The projection 92 is arranged, in the radial direction of the annular portion 64, between the annular portion 64 and the set of the bulging surface 252 of the main body 25 and the bulging surface 262 of the closing portion 26. Thus, the cutout 95 is arranged at a position farther from the bulging surface 252 of the main body 25 than the projection 92 and vertically above the projection 92.

The projection 92 includes a first plate portion 92a, which has a curved plate shape, and a second plate portion 92b, which has a flat plate shape. The first plate portion 92a is continuous with the first connection surface 913d. The second plate portion 92b is continuous with the second connection surface 914d. The end of the first plate portion 92a that is on the opposite side to the first connection surface 913d is continuous with the end of the second plate portion 92b that is on the opposite side to the second connection surface 914d. The length in the projection direction of the first plate portion 92a from the partition body 91 is the same as the length in the projection direction of the second plate portion 92b from the partition body 91. The thickness of the first plate portion 92a is the same as that of the second plate portion 92b.

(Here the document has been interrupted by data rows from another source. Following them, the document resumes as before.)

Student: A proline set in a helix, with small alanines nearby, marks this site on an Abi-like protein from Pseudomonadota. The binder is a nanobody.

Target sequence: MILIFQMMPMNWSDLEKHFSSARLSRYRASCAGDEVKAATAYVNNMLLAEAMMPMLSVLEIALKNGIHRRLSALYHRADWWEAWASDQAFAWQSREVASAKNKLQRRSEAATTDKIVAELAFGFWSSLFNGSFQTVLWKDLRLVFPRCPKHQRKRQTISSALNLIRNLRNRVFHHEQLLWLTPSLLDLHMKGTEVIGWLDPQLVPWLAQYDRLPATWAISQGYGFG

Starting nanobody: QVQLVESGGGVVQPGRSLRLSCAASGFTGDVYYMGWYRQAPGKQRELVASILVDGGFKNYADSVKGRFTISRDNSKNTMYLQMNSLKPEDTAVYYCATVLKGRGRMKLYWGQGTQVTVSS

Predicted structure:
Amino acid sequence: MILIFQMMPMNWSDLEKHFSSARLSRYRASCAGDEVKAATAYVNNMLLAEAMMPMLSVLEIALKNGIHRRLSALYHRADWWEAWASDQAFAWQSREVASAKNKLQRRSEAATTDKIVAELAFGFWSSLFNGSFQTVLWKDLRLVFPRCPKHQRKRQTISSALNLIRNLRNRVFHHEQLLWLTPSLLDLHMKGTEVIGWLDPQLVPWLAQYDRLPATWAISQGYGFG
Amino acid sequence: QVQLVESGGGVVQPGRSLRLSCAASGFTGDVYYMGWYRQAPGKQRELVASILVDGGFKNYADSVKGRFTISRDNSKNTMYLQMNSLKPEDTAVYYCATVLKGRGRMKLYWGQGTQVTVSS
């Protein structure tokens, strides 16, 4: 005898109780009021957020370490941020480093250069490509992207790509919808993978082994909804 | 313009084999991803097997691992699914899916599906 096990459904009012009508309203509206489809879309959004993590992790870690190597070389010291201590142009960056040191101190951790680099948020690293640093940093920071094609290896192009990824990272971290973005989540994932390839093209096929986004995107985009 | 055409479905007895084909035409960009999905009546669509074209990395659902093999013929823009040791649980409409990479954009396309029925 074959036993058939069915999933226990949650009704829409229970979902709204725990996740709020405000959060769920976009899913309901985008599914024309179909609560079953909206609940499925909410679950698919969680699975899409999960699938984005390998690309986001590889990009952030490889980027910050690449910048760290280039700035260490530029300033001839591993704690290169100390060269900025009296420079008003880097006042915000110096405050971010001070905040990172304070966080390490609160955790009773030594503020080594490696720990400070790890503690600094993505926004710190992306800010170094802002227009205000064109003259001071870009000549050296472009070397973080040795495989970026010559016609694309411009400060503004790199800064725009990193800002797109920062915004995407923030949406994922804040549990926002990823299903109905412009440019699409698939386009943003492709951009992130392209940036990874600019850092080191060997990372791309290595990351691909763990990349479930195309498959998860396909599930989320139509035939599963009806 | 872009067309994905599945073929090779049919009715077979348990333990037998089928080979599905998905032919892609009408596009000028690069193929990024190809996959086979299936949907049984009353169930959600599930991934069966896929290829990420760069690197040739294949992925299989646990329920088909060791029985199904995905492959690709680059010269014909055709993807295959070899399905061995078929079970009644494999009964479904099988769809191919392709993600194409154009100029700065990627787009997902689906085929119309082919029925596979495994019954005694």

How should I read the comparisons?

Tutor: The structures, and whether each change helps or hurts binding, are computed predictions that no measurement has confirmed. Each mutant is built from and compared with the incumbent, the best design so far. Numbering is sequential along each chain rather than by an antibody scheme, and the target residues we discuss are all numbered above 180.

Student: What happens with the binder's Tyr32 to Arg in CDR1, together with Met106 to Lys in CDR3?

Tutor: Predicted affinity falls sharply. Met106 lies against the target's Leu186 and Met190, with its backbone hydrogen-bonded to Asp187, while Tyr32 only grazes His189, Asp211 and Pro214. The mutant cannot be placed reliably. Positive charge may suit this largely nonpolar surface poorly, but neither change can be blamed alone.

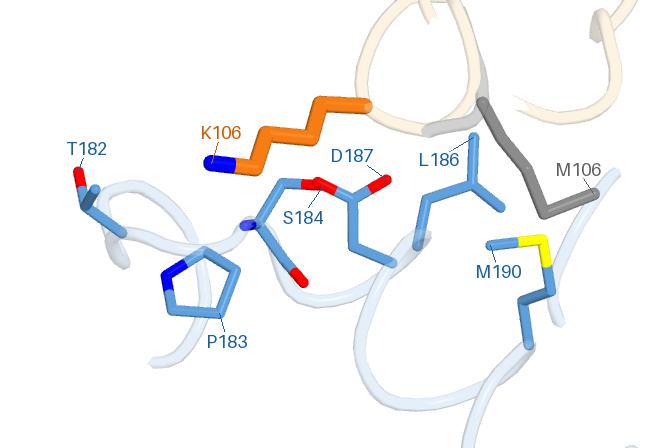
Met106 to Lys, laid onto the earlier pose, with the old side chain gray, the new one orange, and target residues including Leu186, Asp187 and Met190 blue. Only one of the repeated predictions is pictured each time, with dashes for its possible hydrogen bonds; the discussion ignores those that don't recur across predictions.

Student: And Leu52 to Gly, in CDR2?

As shown in FIG. 2, the end of the second plate portion 92b on the side opposite to the partition body 91 is located at a position overlapping the oil discharging hole 117a in the radial direction of the annular portion 64. Accordingly, the projection 92 is arranged, in the radial direction of the annular portion 64, between the inner circumferential surface of the speed increaser housing 23 and the annular portion 64 and arranged at a position opposed to the oil discharging hole 117a.

In the speed-increaser chamber S2, the region that is defined between the partition body 91 and the ring member 62 in the axial direction of the annular portion 64 and between the projection 92 and the ring member 62 in the radial direction of the annular portion 64 will be referred to as a stirring region 96. Also, in the speed-increaser chamber S2, the region that is defined between the partition body 91 and the bottom 24 of the main body 25 in the axial direction of the annular portion 64 and between the projection 92 and the inner circumferential surface of the speed increaser housing 23 in the radial direction of the annular portion 64 will be referred to as a storage region 97.

The stirring region 96 is connected to the storage region 97 between the partition body 91 and the bottom 24 of the main body 25 in the axial direction of the annular portion 64 via the space between the cutout 95 and the arcuate surface 251 of the main body 25. Thus, the space between the cutout 95 and the arcuate surface 251 of the main body 25 forms an introduction passage 98, which guides oil in the stirring region 96 to the storage region 97 between the partition body 91 and the bottom 24 of the main body 25 in the axial direction of the annular portion 64.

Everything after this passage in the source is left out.